Thursday, December 3, 2009

I'm Holding Out for an Agent

I asked my husband the other day, “Let’s say an agent offered me representation…and only that one agent did…and after talking with that agent and a few of her (or his) clients and just relying on my gut…I decided not to go with him (or her). Would you think I was crazy?”

My husband looked up from what he was doing for exactly one-point-five seconds, exclaimed, “Yes!” and looked back down.

But I really don’t think I would be. Allow me to explain. I am a writer, have been for pretty much my whole life, and after working at this for years and years and years, I think I’m not so bad. Now I don’t think I’ll be a Nobel laureate anytime soon, or a NEW YORK TIMES bestselling author--heck, I might not even publish a book in the next year, the next decade, or the next lifetime--but I do think I can write. There, I said it, and I’ll say it again, with an exclamation point this time: I think I can write!

And because I respect my talent--and myself--enough, I really don’t want to settle.

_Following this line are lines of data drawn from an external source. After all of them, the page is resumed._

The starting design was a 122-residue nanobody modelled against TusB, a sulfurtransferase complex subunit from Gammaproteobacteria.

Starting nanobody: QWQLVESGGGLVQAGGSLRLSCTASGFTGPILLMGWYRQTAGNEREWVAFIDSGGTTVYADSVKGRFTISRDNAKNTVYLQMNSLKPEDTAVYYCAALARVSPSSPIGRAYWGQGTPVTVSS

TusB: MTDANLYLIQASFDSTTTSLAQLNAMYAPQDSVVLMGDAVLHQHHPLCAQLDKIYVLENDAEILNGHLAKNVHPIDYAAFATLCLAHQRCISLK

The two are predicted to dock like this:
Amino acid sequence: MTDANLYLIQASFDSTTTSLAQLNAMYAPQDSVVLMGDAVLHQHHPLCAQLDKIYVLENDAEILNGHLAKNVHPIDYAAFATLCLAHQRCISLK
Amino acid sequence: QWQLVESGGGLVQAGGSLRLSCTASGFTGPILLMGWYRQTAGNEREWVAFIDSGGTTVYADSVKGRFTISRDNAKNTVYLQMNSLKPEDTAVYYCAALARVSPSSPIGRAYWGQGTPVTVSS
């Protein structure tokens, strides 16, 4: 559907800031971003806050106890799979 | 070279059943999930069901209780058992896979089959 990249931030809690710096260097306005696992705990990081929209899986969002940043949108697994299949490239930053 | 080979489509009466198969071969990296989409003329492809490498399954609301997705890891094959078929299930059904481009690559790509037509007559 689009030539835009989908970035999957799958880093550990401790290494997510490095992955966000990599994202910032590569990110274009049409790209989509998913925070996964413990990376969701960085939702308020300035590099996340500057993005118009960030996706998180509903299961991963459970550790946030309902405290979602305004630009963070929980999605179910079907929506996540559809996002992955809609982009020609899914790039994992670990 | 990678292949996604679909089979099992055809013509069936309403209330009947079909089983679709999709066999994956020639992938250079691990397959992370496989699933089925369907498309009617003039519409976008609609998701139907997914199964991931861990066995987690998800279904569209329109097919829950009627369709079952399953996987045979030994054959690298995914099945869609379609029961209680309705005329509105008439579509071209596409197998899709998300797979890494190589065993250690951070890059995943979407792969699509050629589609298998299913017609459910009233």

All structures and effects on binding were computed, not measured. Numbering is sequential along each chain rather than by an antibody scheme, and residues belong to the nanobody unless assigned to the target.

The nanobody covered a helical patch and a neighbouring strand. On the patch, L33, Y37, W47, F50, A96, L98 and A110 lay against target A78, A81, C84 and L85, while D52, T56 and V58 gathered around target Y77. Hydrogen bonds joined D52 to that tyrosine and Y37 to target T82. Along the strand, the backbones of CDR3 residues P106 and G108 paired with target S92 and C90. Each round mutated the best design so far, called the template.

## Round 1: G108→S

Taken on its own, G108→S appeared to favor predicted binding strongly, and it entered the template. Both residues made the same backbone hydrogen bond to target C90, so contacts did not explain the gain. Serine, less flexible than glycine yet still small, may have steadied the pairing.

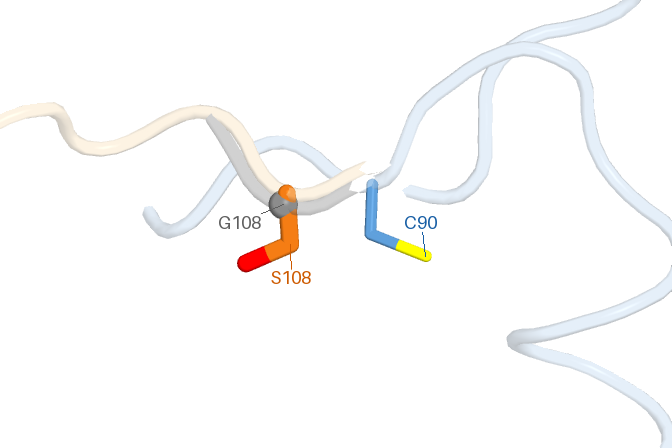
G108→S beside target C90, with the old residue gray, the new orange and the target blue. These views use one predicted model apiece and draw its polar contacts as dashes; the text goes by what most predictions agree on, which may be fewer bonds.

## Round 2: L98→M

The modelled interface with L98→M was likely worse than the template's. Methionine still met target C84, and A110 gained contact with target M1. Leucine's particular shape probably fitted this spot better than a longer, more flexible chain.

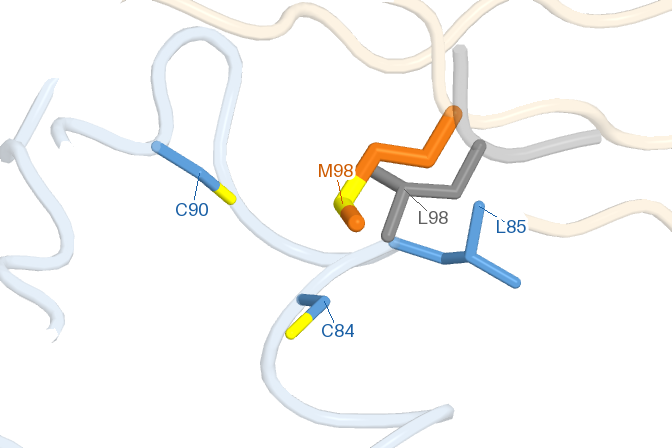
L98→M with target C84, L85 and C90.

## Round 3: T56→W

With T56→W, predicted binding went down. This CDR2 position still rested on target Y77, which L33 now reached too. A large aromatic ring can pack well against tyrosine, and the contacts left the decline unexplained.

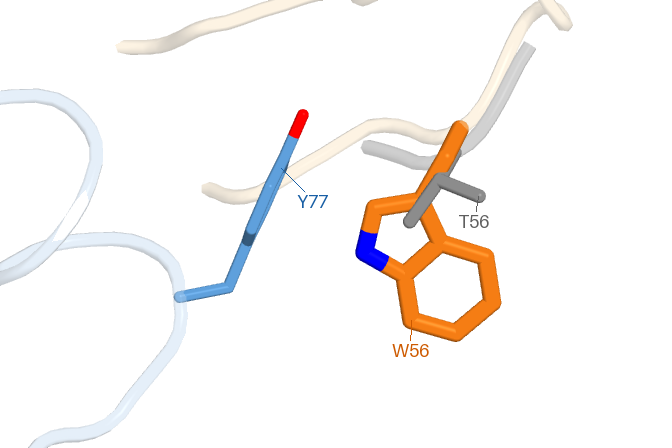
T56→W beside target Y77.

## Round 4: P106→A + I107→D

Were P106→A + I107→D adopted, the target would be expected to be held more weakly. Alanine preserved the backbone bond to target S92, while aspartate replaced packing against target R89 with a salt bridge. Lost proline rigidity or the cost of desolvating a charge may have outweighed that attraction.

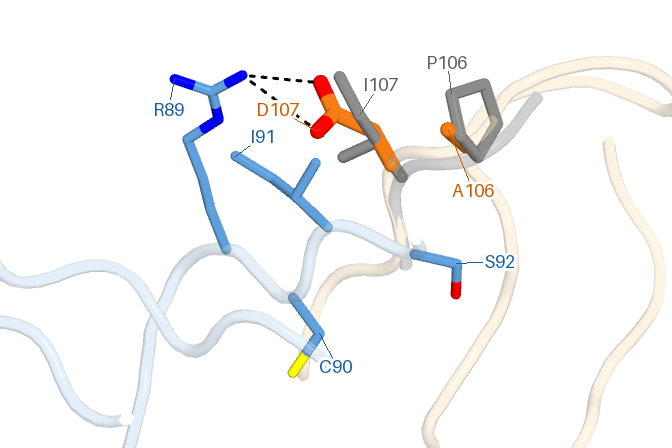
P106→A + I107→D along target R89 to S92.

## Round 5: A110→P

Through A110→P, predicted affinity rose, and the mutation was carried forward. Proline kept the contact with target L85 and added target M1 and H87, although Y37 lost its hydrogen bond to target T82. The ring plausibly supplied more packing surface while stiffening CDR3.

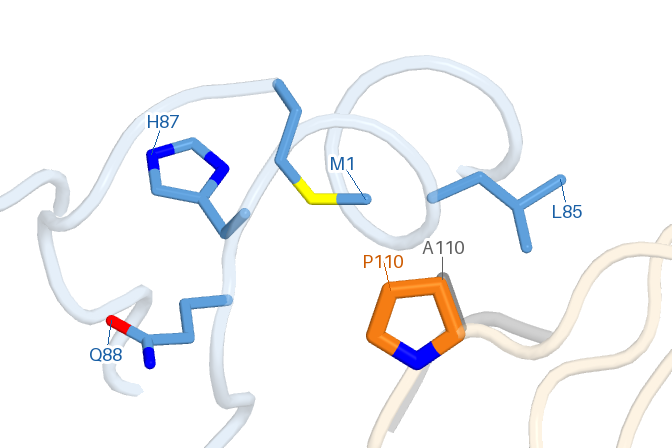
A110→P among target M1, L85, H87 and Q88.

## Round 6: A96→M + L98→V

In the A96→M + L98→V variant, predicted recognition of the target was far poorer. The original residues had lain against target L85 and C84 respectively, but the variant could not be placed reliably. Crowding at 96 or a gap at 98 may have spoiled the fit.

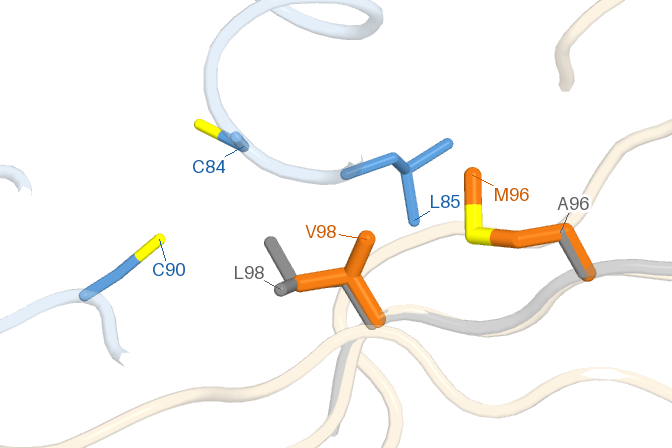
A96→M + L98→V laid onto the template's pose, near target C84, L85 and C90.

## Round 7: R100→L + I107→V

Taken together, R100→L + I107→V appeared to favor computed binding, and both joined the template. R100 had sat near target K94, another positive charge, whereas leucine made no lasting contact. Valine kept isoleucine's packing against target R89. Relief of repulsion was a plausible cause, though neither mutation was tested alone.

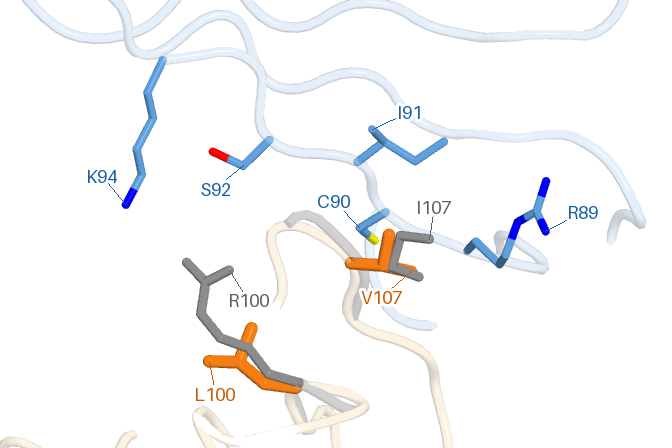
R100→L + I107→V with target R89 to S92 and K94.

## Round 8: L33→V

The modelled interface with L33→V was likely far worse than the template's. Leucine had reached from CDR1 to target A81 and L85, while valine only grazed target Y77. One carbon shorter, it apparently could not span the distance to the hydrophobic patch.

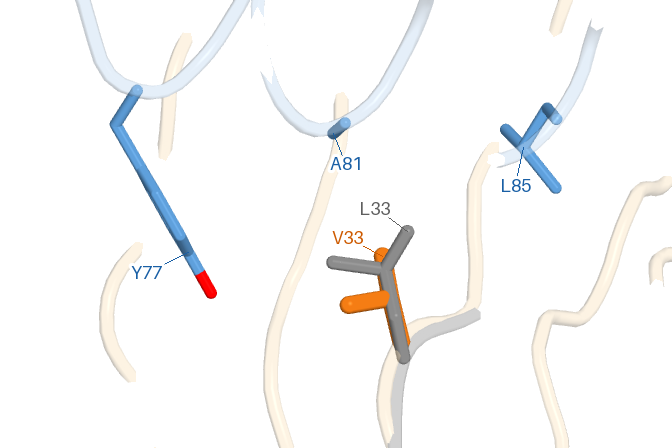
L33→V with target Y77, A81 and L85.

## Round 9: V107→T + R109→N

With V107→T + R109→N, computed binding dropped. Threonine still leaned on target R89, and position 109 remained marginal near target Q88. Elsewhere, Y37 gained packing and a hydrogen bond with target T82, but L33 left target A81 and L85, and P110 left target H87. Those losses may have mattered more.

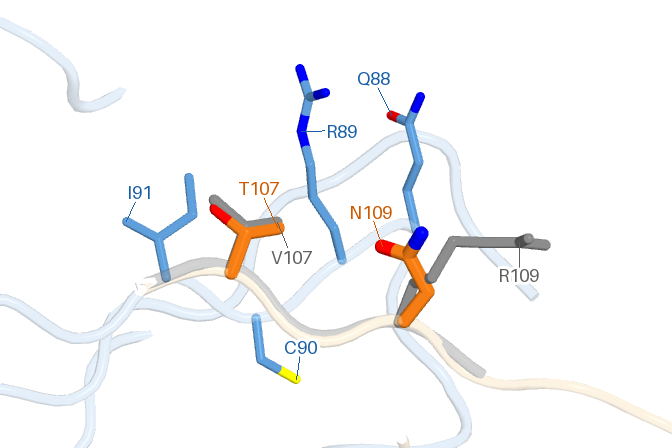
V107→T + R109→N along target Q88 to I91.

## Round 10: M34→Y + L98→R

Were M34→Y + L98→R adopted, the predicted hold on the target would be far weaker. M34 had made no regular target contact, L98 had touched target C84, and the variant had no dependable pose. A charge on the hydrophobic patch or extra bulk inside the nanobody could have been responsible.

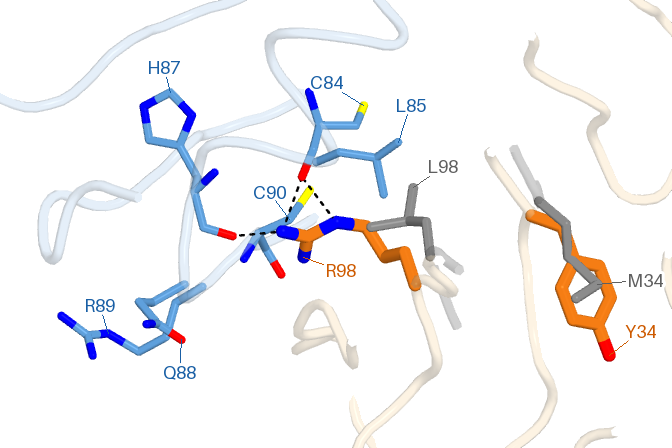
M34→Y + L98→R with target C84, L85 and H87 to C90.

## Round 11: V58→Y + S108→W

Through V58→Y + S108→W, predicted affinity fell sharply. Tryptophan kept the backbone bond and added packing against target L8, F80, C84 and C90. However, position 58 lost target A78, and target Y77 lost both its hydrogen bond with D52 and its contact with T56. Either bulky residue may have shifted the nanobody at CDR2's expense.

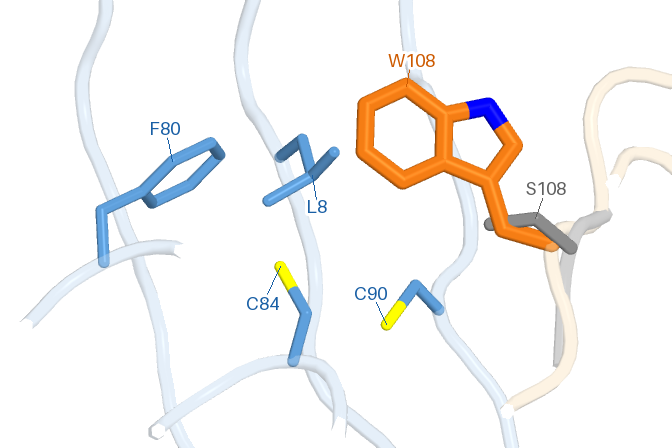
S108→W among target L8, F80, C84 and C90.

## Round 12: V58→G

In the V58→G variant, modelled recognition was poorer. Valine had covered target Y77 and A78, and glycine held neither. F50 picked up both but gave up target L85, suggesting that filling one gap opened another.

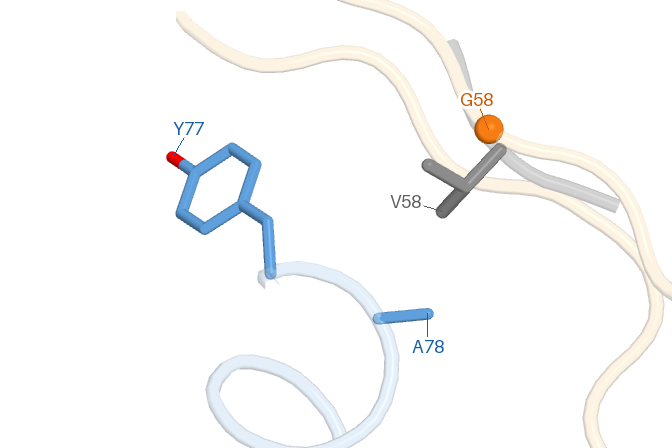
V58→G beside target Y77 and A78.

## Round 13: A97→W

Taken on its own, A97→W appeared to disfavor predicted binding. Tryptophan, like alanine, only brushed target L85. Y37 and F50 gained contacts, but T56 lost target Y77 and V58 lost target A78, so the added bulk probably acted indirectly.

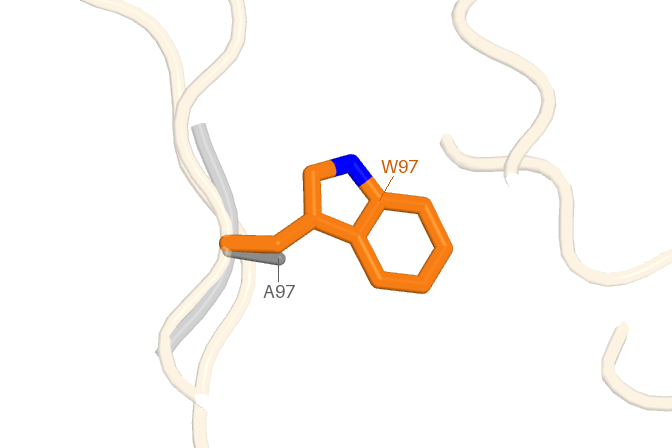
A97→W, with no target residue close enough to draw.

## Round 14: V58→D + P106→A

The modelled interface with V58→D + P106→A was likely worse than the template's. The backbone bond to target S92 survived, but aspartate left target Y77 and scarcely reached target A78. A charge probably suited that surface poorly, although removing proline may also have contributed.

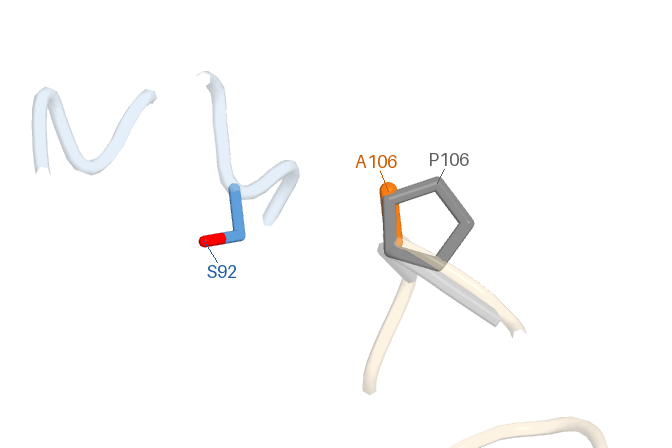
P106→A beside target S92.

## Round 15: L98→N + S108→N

I want to find an agent who absolutely adores my work, and I want that agent to be someone whose, er, agenting I absolutely adore. I want that agent to be someone I can spend my whole career with, someone who understands me and my goals. I want to feel confident in that agent when the market’s down, when I have writer’s block, when I don’t think I can take another round of revisions. In short, I want a business partner/drill sergeant/pep talker. And if she (or he) has a lovely singing voice, that would be nice, too:)

Now I realize my opinion may change two, three, maybe seven manuscripts down the road. And there’s no guarantee that I’ll ever get that first offer, either. But for now, I’m holding out for an agent, and he’s (or she’s) gotta be strong, and she’s (or he’s) gotta be fast, and he’s (or she’s) gotta be fit for a fight--’cause this industry’s a killer.